Fußball: Bezirksliga 12
Die Maffenbeier-Show: SG Telgte deklassiert Preußen Lengerich

Telgte -

Der 7:1-Sieg gegen Preußen Lengerich wird der SG Telgte im Abstiegskampf auf jeden Fall helfen. Wie sehr, das bleibt abzuwarten. SG-Stürmer Josef Maffenbeier machte das Spiel zu seiner eigenen Show.

Sonntag, 28.04.2019, 19:41 Uhr aktualisiert: 02.05.2019, 19:15 Uhr
Immer da, wo es brennt: SG-Stürmer Josef Maffenbeier (M.) erzielte gegen Lengerich drei Treffer, holte zwei Strafstöße heraus und verursachte selbst auch einen.
Immer da, wo es brennt: SG-Stürmer Josef Maffenbeier (M.) erzielte gegen Lengerich drei Treffer, holte zwei Strafstöße heraus und verursachte selbst auch einen. Foto: Ulrich Brunner

„Ich bin‘s schon wieder – 4:0.“ Der ältere Herr aus Lengerich hatte offensichtlich einem Kumpel versprochen, telefonisch den Liveticker zu spielen. Sein erstes Fazit nach einer halben Stunde war schon verheerend ausgefallen, da die SG Telgte zu diesem Zeitpunkt bereits mit 3:0 gegen Lengerichs Preußen führte. Als er sich wieder meldete, um den vierten Telgter Treffer zu verkünden, hatte er bereits jegliche Hoffnung auf etwas Zählbares für den Gast aufgegeben. Im Gegenteil. „Man muss das Schlimmste befürchten. Neulich lagen wir zur Pause nur 1:2 hinten, am Ende gab es zehn Stück gegen uns.“

So schlimm sollte es am Sonntag nicht kommen. Immerhin feierten die Hausherren einen sehr souveränen 7:1 (4:0)-Erfolg, der ihnen im Kampf gegen den Abstieg in der Bezirksliga auf jeden Fall helfen wird. Wie sehr, das bleibt abzuwarten. Denn die Konkurrenz schläft nicht. „Wir sollten nicht auf die anderen schauen, sondern unser Ding durchziehen“, formulierte SG-Trainer Mario Zohlen nach Spielschluss die weiteren Ziele. „Ich habe gesagt, dass wir noch vier Siege brauchen.
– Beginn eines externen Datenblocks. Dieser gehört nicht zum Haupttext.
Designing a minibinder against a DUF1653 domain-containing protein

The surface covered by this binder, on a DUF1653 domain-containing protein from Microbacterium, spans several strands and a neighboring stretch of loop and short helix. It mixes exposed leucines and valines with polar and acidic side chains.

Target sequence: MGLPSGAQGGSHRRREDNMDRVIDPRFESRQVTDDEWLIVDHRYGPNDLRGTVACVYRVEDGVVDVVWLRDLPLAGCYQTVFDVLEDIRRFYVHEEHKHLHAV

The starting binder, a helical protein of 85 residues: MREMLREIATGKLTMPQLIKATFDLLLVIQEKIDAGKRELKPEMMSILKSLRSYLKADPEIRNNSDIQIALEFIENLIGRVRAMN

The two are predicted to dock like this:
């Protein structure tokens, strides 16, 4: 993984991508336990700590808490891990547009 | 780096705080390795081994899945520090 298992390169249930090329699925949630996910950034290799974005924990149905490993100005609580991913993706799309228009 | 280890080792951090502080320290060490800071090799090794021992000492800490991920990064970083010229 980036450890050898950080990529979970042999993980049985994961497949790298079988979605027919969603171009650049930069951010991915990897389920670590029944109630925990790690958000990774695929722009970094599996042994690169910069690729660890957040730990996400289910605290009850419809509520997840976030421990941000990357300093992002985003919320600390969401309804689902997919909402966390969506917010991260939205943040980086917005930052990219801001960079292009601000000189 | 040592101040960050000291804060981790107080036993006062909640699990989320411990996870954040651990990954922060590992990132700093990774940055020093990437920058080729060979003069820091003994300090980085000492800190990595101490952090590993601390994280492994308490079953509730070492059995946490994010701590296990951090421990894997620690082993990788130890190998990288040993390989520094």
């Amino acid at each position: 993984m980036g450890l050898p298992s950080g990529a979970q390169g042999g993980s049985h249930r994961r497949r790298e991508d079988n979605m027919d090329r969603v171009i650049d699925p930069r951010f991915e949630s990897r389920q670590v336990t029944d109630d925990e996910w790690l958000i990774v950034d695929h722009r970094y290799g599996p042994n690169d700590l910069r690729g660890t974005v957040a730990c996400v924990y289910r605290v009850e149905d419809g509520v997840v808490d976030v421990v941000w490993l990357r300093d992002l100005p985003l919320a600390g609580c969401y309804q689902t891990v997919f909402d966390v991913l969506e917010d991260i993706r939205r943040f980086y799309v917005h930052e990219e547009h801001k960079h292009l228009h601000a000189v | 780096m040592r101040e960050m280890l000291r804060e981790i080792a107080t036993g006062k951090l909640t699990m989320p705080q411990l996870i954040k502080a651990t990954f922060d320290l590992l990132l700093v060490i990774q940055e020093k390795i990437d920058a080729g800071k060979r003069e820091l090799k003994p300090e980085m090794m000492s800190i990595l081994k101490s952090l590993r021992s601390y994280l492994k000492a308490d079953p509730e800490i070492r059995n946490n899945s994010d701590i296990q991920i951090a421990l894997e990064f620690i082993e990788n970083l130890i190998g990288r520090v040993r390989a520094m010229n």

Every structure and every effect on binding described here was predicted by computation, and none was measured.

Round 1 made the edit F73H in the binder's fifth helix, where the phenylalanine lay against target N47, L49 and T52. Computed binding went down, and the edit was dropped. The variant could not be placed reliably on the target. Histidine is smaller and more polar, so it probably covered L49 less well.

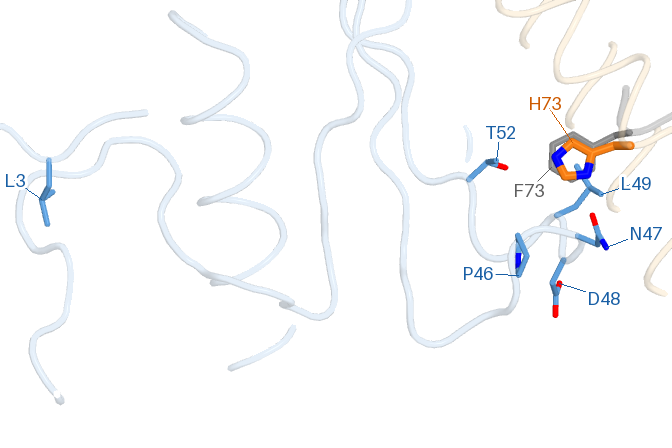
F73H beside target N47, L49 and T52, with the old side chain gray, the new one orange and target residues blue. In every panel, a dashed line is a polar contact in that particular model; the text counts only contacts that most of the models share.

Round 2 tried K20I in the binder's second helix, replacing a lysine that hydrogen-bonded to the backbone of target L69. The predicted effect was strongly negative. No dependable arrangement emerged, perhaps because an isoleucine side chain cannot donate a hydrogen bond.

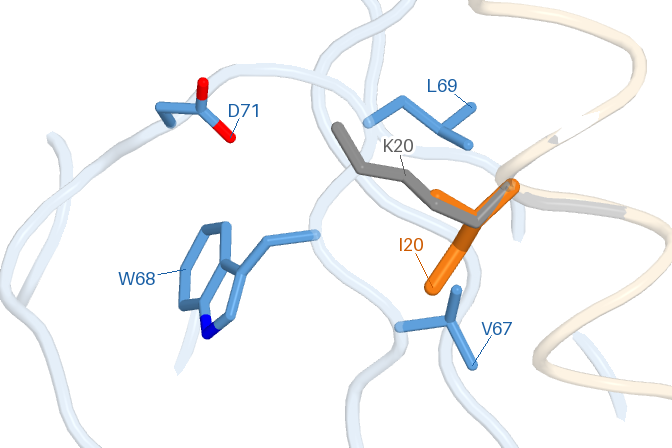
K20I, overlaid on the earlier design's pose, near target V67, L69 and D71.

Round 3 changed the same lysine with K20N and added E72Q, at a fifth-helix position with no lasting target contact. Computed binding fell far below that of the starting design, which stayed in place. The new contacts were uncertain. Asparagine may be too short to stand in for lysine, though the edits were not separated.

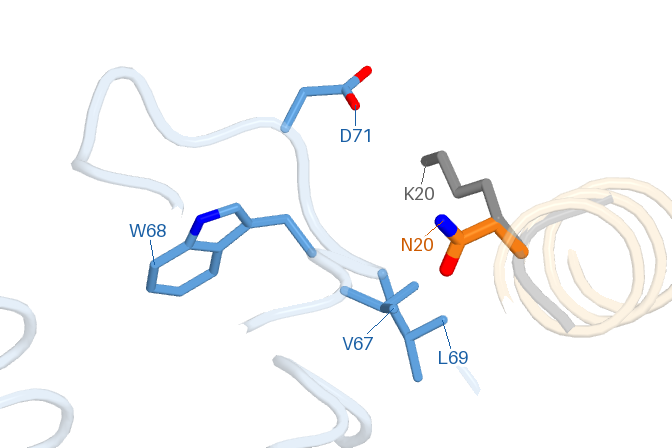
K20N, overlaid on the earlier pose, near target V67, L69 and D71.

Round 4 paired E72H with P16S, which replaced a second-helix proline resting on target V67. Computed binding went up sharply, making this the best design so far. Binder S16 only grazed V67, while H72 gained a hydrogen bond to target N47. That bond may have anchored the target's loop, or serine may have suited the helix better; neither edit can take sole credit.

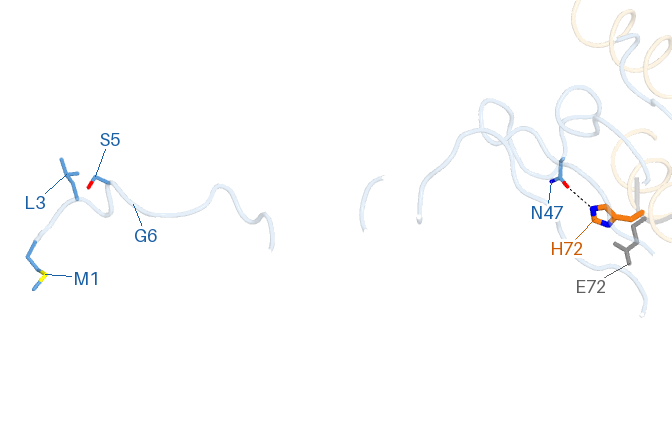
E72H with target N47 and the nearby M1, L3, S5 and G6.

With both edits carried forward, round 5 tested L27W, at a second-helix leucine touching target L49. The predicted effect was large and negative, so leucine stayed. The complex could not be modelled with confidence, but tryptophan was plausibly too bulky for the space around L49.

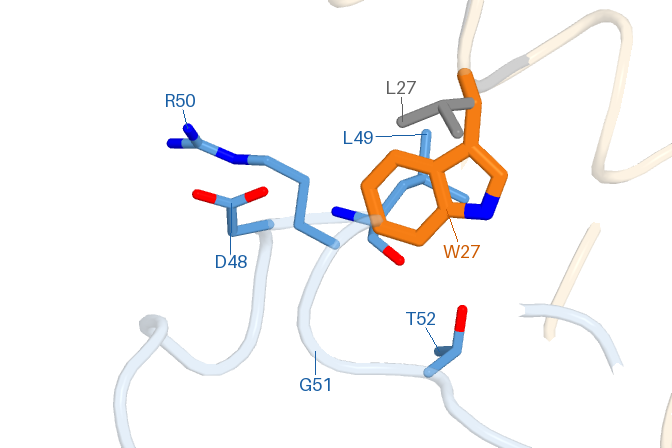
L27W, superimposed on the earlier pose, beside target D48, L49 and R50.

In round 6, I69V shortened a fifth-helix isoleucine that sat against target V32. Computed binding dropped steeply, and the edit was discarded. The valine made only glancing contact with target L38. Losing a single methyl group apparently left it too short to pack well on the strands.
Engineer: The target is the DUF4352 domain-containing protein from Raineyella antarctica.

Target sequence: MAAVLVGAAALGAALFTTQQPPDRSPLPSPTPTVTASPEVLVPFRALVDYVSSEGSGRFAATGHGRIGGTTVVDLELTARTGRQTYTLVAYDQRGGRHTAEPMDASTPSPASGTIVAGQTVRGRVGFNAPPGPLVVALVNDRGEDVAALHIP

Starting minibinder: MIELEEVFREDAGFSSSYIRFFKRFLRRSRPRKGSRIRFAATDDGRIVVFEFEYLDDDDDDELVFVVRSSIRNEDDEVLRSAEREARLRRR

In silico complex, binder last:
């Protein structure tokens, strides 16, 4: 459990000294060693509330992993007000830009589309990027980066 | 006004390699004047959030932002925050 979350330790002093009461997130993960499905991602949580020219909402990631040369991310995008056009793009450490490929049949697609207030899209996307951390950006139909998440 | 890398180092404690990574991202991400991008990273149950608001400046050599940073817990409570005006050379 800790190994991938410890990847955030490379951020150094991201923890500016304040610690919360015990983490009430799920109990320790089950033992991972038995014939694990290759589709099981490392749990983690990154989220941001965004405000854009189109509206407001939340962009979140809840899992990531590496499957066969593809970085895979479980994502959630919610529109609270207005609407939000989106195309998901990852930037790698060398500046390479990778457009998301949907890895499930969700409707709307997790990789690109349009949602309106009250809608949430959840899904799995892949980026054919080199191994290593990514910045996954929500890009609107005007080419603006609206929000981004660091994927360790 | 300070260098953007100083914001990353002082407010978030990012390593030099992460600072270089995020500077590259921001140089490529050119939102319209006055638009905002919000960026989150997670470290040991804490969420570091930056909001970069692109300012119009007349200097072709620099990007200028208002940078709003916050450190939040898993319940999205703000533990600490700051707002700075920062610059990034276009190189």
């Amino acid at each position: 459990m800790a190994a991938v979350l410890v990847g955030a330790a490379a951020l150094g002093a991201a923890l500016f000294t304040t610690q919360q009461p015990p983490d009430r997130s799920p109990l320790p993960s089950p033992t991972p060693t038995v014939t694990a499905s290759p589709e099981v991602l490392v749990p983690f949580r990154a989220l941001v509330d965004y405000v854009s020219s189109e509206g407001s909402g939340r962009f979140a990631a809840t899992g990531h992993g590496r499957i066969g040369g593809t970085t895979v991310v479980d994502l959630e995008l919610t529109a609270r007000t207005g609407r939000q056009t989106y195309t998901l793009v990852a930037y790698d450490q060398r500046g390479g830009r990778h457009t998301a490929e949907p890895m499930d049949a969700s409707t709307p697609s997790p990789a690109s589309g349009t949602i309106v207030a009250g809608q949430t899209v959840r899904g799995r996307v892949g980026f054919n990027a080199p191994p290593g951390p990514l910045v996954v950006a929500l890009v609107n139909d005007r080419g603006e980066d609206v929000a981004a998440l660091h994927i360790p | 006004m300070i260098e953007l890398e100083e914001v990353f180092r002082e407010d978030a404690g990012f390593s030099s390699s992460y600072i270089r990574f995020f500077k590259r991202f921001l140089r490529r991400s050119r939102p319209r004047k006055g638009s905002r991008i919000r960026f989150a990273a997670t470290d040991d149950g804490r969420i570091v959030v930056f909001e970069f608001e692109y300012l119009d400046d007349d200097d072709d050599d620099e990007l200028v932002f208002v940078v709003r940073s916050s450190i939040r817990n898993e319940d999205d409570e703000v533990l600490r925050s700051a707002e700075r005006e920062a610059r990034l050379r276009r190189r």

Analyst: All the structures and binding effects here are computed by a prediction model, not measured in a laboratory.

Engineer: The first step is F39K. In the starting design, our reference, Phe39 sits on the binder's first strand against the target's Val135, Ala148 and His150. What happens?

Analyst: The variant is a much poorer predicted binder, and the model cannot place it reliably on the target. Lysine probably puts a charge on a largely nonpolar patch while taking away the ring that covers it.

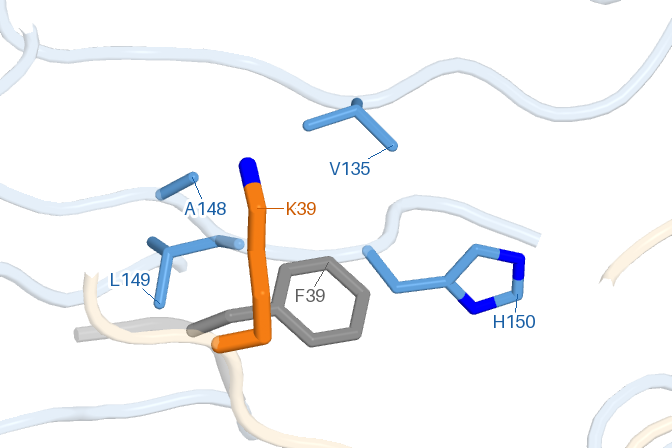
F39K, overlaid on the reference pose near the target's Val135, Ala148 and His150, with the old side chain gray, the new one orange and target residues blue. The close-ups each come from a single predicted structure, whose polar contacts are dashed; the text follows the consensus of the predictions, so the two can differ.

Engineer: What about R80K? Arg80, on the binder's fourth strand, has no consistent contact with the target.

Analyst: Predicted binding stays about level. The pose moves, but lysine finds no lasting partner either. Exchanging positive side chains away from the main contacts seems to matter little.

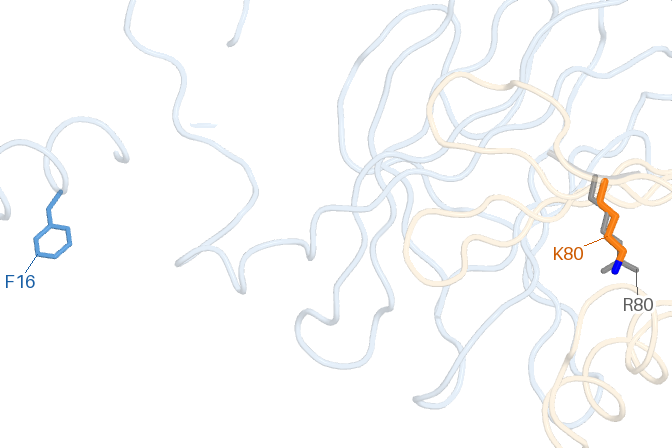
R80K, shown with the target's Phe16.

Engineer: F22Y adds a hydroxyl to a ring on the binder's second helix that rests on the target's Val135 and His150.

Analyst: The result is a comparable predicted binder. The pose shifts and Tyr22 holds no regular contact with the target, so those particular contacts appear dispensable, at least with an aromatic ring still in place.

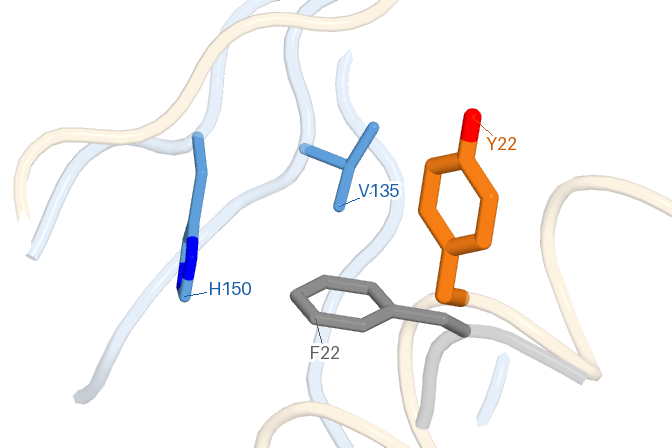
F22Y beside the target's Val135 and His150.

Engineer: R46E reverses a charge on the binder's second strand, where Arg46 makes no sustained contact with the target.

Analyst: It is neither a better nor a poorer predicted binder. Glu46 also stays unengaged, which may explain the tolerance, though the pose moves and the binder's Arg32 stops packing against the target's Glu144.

Einen haben wir jetzt eingefahren. Und darüber sollten wir uns erst einmal freuen.“

Mit der Leistung vor der Pause war Zohlen sehr zufrieden, mit dem Geschehen im zweiten Abschnitt weniger. „Aber das ist eben so, wenn man zur Pause bereits mit 4:0 führt.“ In der Tat erwiesen sich Lengerichs Preußen nicht unbedingt als starker Widersacher. In der Abwehrarbeit unbeholfen, im Angriff bieder. Für eine positive Überraschung kamen sie eigentlich nie in Frage. So sah das auch der ältere Herr, der seinen telefonischen Übermittlungsdienst nach Wiederanpfiff komplett eingestellt hatte. Schlimmer noch, er ging sogar früher.

Und verpasste so das Finale der Josef-Maffenbeier-Show. Telgtes Torjäger erzielte drei Treffer, holte zwei Strafstöße heraus und verursachte selbst auch einen. Aber den konnte Lengerichs Martin Fleige nicht nutzen (44.). Daneben bereitete „Jo“ das 3:0 durch Jannik Witte vor und überließ Nils Möllers den letzten Strafstoß.

SG Telgte: Wulfert – Wolf, Plagge, Zellner, Hartmann – Witte (75. Keller), Schoof (46. Sauerland), Röös, Möllers – Maffenbeier, Malaj (63. Neumann).

Tore: 1:0 Maffenbeier (16./Foulelfmeter), 2:0 Maffenbeier (27.), 3:0 Witte (32.), 4:0 Malaj (40.), 5:0 Hartmann (72.), 6:0 Maffenbeier (82.), 6:1 Thamm (83.), 7:1 Möllers (88./Foulelfmeter).